Je had voor stadsrondjesrijders, zei Raoul, de bierdrinkers ronde (BDR) of de slettencontroleronde (SCR).
‘Niks.’
‘Ga je straks nog iets doen?’
‘Niks.’
‘Zullen we stadsrondjes rijden?’
‘Tuurlijk.’
Dan werd er urenlang rondgereden, drie, vier, vijf uur en nog wel langer, en naar cd’s geluisterd, de ene na de andere.
Eric was een klassieke stadsrondjesrijder, zei Raoul. Hij reed ’s middags, aan het einde van de middag en ’s avonds zijn rondjes in een oude Astra, 70 pk, kapotte uitlaat, kapotte motor, muziek keihard aan: zo wist iedereen altijd dat Eric eraan kwam.
Was Raoul zelf vroeger ook een stadsrondjesrijder geweest?
‘Natuurlijk. Ik rij nog steeds graag. En als een gek. Mijn auto, een Astra gsi, 170 pk, is door een vrouw ’s nachts tegen een boom gezet. Total loss. Het was een arm kapstertje, dus ik kon niet om geld vragen.’

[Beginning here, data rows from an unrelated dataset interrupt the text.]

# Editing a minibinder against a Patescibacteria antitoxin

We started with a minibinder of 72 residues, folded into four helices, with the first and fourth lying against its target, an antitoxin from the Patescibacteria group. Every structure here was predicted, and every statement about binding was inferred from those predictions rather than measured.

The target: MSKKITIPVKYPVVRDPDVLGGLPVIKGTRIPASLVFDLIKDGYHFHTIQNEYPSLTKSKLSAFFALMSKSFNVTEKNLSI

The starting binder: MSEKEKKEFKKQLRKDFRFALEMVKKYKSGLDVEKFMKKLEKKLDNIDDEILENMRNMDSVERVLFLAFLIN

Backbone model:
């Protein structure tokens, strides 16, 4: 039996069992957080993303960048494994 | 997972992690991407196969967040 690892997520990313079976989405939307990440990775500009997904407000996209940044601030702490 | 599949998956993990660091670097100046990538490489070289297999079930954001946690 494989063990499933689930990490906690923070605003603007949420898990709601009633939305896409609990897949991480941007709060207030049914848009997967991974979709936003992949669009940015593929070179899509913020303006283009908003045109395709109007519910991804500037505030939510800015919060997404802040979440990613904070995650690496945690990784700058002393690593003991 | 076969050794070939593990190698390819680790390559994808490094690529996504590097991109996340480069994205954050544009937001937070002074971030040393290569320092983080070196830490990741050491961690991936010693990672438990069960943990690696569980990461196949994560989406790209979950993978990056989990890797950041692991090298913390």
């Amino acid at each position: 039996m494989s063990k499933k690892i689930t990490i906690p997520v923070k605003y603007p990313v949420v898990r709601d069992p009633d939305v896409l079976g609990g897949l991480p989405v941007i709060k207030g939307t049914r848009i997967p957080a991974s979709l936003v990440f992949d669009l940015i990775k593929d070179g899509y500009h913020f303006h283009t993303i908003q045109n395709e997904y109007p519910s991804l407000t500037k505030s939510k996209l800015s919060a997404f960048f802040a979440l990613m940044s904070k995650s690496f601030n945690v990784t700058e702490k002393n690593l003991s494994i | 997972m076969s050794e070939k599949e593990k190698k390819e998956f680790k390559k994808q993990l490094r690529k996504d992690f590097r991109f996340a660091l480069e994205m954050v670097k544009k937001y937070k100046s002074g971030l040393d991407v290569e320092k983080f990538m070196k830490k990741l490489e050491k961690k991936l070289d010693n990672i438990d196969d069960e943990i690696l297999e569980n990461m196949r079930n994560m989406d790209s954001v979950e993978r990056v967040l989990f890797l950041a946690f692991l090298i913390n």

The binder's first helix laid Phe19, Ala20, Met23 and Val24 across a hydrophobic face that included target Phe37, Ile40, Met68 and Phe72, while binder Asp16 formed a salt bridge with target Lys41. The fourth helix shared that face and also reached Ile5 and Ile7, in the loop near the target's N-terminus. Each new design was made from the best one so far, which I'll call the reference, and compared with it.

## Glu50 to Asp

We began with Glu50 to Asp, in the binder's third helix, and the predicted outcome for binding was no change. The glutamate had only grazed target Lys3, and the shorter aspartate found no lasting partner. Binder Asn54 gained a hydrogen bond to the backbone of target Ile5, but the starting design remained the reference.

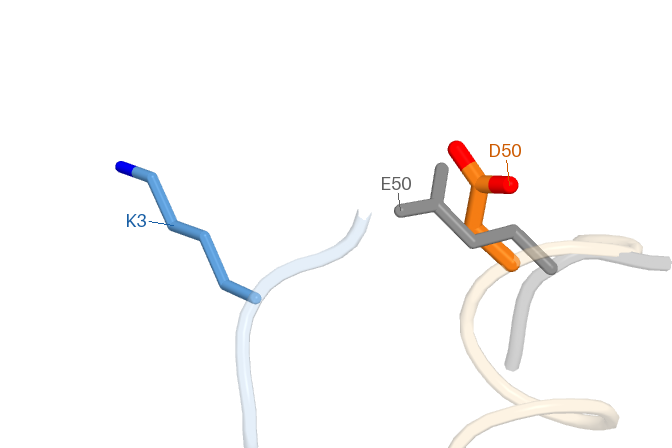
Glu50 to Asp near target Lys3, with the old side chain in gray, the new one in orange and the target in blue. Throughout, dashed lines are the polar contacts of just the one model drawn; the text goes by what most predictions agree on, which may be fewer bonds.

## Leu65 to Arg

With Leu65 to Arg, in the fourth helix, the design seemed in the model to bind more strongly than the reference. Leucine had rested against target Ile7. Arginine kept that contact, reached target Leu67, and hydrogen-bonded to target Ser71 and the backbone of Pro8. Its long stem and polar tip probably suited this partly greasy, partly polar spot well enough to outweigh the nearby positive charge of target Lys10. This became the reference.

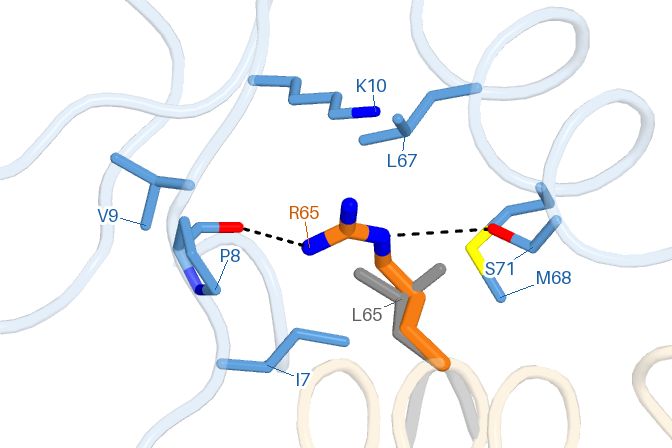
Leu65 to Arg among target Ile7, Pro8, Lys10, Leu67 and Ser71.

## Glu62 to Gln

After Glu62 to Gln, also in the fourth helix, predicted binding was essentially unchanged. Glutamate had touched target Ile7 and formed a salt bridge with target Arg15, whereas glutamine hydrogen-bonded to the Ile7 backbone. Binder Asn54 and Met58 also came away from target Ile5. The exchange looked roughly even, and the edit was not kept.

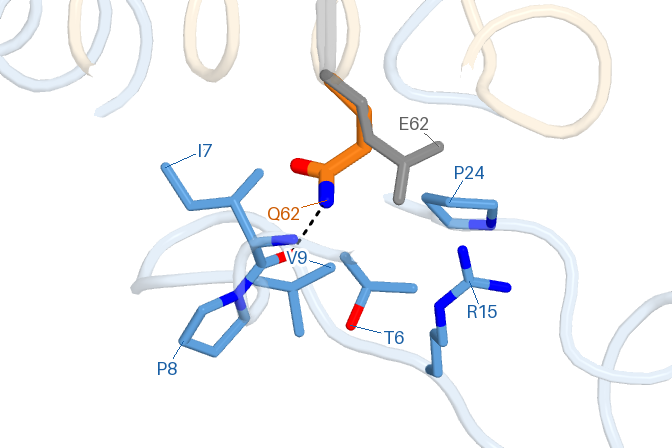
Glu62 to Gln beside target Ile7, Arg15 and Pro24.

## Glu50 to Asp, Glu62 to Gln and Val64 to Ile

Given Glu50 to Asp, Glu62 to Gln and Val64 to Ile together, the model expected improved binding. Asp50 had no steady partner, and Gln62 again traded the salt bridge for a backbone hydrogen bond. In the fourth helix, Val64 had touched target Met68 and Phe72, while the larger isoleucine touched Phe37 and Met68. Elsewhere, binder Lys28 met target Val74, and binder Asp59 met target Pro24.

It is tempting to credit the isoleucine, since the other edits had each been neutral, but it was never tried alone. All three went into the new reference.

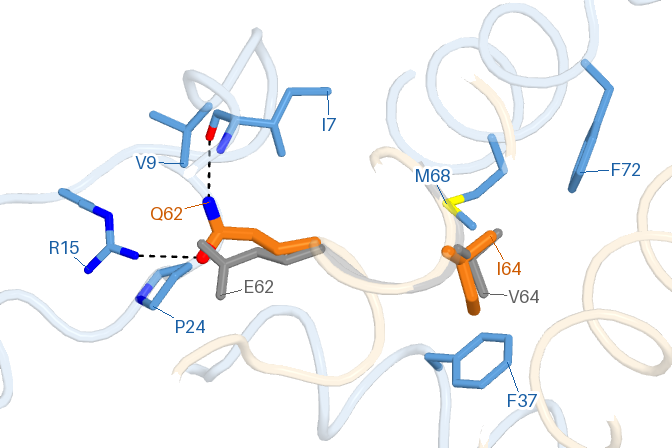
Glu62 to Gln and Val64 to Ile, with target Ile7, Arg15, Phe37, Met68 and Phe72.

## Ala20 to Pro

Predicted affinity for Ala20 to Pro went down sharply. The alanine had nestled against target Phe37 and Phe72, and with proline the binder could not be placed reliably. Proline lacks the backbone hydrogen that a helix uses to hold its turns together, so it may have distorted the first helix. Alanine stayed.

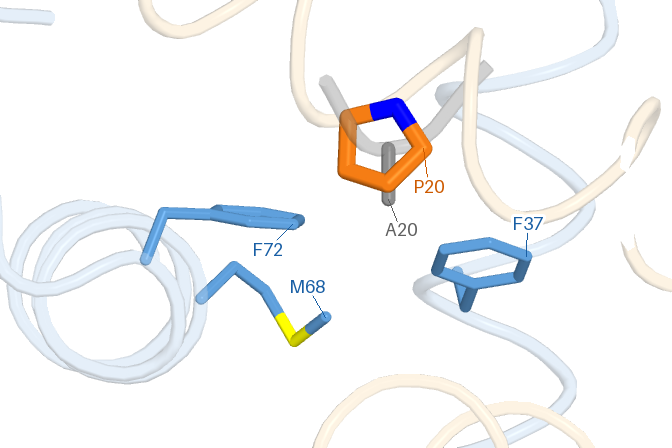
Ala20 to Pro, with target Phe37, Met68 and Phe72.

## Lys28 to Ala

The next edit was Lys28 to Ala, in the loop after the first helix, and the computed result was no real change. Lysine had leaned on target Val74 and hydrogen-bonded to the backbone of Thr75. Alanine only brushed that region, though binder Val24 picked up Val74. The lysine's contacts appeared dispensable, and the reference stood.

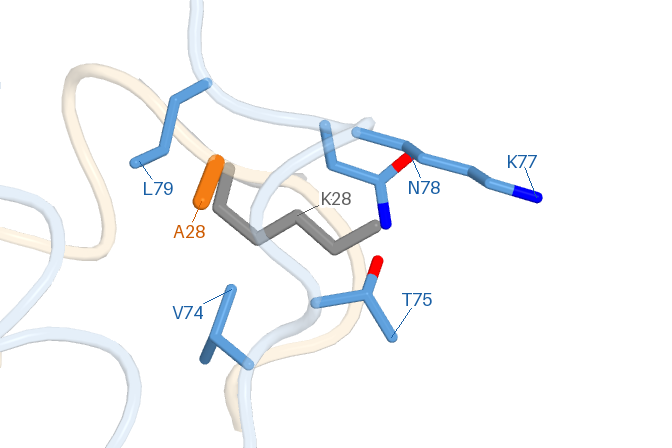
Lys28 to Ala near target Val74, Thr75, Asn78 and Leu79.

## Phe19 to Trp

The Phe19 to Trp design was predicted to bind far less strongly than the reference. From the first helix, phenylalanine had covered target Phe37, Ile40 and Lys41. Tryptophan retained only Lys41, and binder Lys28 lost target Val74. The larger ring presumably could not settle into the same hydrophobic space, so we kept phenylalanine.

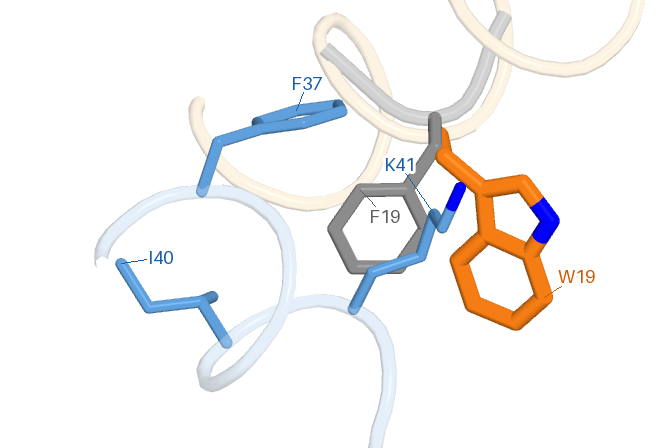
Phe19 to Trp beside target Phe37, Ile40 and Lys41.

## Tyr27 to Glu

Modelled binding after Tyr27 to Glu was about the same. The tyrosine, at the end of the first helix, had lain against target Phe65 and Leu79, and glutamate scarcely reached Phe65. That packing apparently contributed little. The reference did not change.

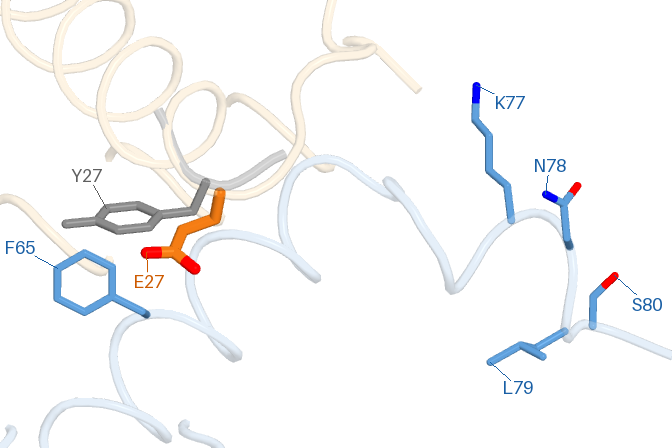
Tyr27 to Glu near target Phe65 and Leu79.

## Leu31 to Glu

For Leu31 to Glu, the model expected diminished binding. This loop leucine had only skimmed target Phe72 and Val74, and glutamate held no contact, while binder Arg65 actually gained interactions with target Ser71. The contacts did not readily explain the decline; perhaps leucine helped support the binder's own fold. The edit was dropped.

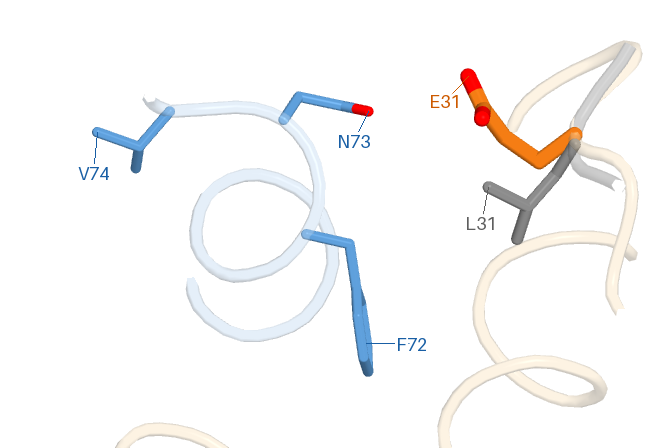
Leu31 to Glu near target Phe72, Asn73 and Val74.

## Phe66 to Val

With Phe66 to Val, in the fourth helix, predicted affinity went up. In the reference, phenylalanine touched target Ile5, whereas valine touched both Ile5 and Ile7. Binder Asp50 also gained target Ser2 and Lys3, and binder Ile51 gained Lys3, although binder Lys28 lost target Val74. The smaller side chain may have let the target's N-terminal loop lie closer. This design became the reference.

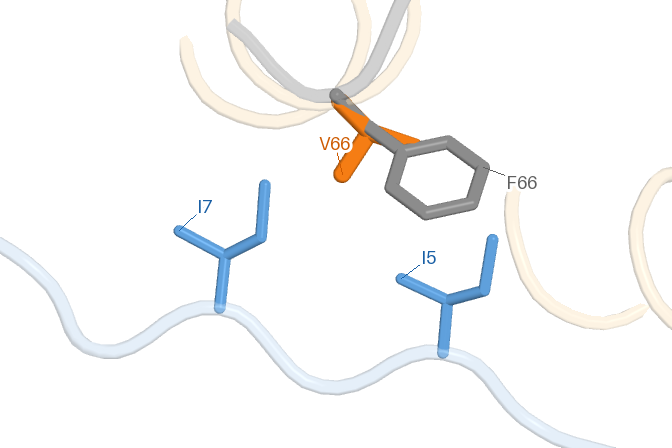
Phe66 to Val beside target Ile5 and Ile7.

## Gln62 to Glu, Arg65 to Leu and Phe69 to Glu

Ik zei tegen Raoul dat ik dat soort verhalen geweldig vond. En dat ik ook enorm van auto’s hield, maar pas heel kort, eigenlijk pas de laatste vier weken, waardoor ik helaas nul komma nul verstand van auto’s had.
Dat was geen verrassing voor Raoul, zo leek het. Hij knikte. Het tegendeel, zag ik– dus de reporter die een autodeskundige was–, dat zou een verrassing voor hem geweest zijn.